The Apple TV comparison continues when you look at the ports along the back. Apple’s recent infatuation with mini DisplayPort continues, but there’s also an HDMI port on the back of the new mini. Apple thankfully provides a single-link DVI to HDMI adapter in the box for those of you who aren’t hooking the Mac mini up to a HDTV. The HDMI output supports a max resolution of 1920 x 1200 while the miniDP can drive a 2560 x 1600 display with an active miniDP to DVI adapter.
But it’s clear that the HDTV pair is something Apple thought of. The mini is no longer a way to get a taste of OS X, it’s a full fledged HTPC or Apple’s take on the ION nettop.Internally the Mac mini is pretty much a 13-inch MacBook Pro. You get a 45nm 2.40GHz Core 2 Duo with a 3MB L2 cache (technically it’s the Core 2 Duo P8600). The chipset is NVIDIA’s GeForce 320M, identical to what’s used in the 13-inch MacBook Pro. There’s no dedicated frame buffer.
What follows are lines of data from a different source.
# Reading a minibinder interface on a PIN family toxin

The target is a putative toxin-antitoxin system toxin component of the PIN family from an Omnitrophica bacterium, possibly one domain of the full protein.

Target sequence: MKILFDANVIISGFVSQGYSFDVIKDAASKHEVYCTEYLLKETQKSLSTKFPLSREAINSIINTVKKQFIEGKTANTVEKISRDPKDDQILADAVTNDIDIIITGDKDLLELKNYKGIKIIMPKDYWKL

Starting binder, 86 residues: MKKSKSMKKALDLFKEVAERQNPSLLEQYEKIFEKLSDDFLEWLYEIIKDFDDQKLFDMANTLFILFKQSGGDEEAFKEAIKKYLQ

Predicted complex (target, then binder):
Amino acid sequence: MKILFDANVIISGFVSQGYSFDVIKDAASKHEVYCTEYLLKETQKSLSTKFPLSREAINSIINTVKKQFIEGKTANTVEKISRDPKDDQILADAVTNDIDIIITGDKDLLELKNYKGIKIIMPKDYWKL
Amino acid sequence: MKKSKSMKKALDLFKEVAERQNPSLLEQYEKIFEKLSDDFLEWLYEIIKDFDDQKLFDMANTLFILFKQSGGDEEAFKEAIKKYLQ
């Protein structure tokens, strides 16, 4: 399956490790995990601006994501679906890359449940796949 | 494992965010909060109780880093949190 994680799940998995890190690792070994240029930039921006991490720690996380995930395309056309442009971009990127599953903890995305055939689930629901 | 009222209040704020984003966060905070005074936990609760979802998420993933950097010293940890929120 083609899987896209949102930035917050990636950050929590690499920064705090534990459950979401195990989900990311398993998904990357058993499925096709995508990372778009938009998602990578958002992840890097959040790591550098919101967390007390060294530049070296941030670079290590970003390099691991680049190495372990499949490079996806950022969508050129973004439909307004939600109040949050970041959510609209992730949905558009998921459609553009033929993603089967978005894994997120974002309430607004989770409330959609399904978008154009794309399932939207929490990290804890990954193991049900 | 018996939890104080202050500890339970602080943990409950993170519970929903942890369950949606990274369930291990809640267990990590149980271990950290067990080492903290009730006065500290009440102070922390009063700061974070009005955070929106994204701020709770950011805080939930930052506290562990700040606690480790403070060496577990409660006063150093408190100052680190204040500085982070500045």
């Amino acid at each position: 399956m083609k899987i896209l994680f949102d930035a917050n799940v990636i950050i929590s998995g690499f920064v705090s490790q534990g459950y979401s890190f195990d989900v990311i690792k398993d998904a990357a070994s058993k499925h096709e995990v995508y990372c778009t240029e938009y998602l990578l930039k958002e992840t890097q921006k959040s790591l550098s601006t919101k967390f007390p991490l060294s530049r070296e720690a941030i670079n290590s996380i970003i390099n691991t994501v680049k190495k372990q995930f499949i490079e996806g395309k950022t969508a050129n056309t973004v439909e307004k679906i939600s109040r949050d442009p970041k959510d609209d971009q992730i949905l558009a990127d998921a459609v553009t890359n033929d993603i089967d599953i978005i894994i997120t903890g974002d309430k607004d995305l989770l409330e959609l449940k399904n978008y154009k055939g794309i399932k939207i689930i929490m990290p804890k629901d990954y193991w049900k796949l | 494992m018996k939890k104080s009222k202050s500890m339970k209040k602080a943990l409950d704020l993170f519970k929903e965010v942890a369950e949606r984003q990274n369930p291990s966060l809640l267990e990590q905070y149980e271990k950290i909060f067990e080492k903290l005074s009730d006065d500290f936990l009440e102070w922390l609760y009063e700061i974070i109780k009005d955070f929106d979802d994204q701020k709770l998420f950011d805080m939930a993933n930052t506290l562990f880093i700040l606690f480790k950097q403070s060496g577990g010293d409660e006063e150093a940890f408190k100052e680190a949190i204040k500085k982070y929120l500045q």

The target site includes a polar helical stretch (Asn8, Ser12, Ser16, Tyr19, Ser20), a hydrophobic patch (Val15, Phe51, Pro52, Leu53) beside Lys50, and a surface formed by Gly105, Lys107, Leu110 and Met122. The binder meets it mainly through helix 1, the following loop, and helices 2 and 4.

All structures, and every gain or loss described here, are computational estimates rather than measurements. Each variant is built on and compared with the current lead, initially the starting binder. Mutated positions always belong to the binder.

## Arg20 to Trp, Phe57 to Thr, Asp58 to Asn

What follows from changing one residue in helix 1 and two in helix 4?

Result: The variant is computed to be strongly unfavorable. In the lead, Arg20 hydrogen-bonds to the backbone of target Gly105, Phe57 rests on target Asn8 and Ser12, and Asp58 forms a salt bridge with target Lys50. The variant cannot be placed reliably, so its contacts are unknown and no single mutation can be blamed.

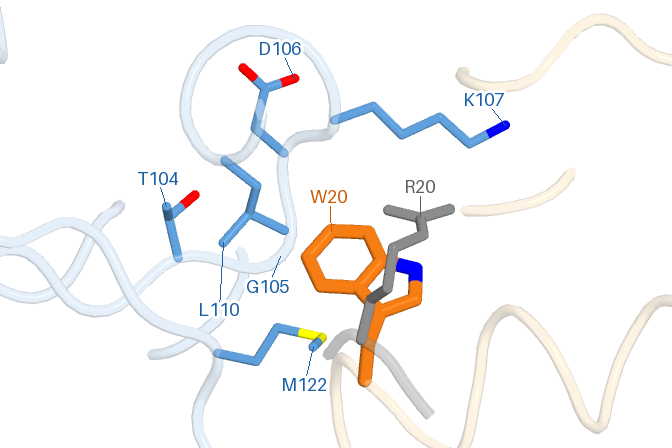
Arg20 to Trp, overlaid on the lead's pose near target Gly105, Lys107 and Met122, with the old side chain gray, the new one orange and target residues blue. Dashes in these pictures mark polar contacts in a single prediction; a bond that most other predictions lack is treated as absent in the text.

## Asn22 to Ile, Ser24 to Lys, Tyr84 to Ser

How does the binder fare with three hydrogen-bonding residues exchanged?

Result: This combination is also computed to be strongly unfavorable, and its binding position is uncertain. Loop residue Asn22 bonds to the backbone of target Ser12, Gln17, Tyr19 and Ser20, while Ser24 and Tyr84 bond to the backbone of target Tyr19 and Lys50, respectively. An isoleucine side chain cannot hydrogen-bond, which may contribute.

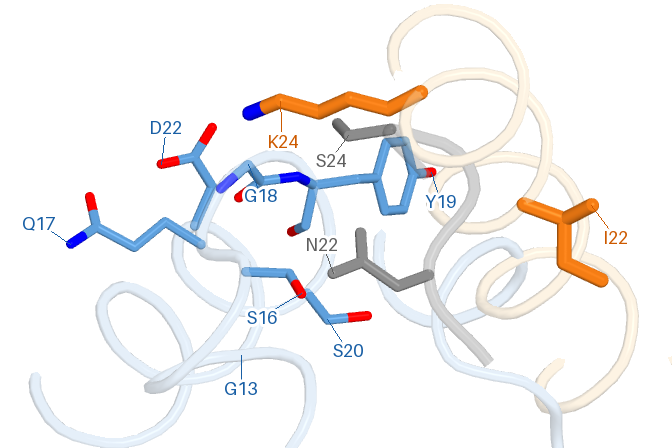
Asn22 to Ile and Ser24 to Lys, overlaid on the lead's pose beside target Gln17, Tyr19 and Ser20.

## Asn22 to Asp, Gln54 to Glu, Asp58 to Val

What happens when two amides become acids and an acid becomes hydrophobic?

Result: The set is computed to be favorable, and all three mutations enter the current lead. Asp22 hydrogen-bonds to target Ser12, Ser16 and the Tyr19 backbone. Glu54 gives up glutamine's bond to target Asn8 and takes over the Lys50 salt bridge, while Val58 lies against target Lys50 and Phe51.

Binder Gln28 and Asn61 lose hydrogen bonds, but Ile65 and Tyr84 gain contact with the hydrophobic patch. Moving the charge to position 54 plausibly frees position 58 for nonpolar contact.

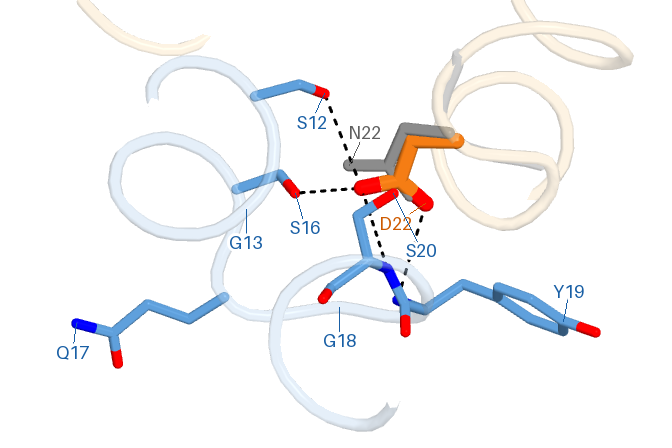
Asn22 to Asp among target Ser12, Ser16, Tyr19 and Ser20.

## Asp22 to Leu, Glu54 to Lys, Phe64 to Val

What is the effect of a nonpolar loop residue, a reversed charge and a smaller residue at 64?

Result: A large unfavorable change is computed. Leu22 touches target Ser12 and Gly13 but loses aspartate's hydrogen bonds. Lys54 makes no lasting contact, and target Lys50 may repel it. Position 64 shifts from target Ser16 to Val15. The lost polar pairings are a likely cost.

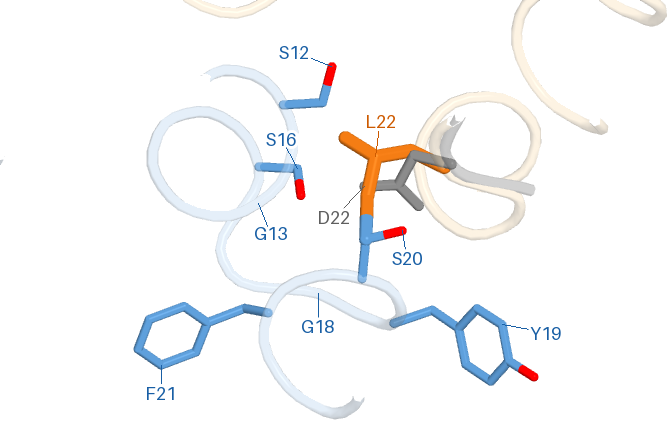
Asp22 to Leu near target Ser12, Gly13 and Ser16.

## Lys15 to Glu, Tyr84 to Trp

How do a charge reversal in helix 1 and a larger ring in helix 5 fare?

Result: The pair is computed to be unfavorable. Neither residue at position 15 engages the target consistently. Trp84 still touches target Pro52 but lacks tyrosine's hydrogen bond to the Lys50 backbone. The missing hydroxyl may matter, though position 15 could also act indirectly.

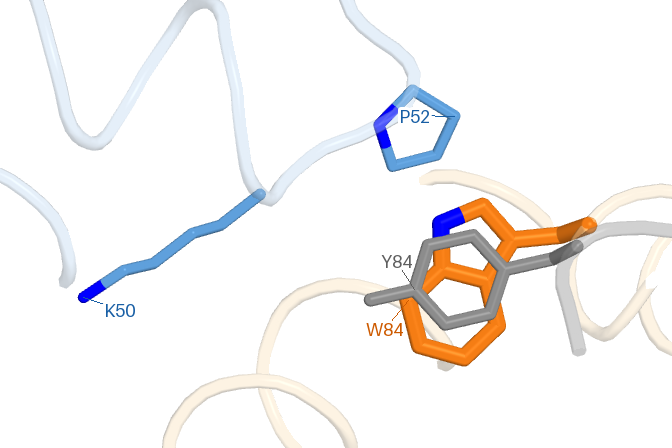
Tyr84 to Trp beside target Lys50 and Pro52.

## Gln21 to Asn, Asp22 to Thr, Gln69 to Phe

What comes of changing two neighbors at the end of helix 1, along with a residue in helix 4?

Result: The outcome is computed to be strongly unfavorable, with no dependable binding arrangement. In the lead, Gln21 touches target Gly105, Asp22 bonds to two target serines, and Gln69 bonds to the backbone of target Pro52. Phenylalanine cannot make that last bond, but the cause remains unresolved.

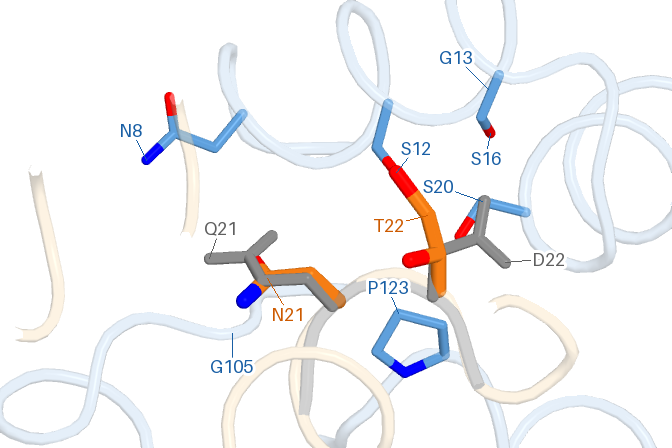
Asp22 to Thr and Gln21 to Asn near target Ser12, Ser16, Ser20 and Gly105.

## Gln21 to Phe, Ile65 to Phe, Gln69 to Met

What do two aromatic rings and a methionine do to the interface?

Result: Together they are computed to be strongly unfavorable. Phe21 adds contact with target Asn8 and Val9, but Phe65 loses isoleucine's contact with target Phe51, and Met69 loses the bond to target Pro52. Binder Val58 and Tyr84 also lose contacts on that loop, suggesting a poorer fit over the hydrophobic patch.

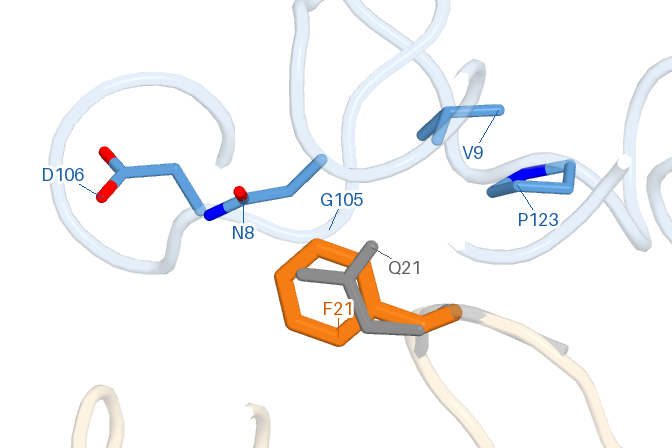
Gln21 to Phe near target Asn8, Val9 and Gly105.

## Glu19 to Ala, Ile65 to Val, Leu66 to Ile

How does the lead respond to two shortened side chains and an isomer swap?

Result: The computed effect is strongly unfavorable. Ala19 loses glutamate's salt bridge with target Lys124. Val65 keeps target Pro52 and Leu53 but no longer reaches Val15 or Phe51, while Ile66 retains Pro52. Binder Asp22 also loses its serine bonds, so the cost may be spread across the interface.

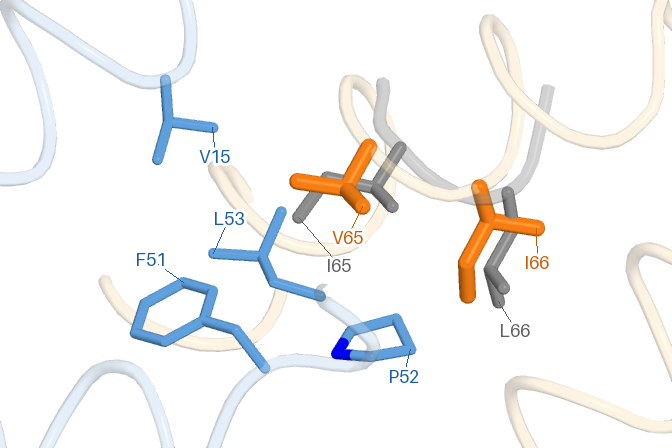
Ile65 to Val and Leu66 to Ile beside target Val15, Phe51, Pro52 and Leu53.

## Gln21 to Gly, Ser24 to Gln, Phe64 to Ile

The GPU carves 256MB of main memory out for its own use, which is a problem because the base configuration only ships with 2GB of memory.
The hardware may sound dated since it isn’t using Intel’s Core i3/i5 processors, but we’re limited by space. Apple is unwilling to ship any of its Macs with just Intel integrated graphics. Apple wants a huge installed base of Macs with OpenCL capable GPUs for some reason. And since NVIDIA isn’t allowed to build chipsets for the Core i-whatever processors, Apple would have to go to a three chip solution in order to have a Core i-whatever, Intel’s associated chipset and an AMD/NVIDIA GPU. In size constrained products (e.g. 13-inch MacBook Pro or the new Mac mini), Apple prefers to use a Core 2 generation CPU and a single chip NVIDIA IGP to fit the form factor and GPU requirements.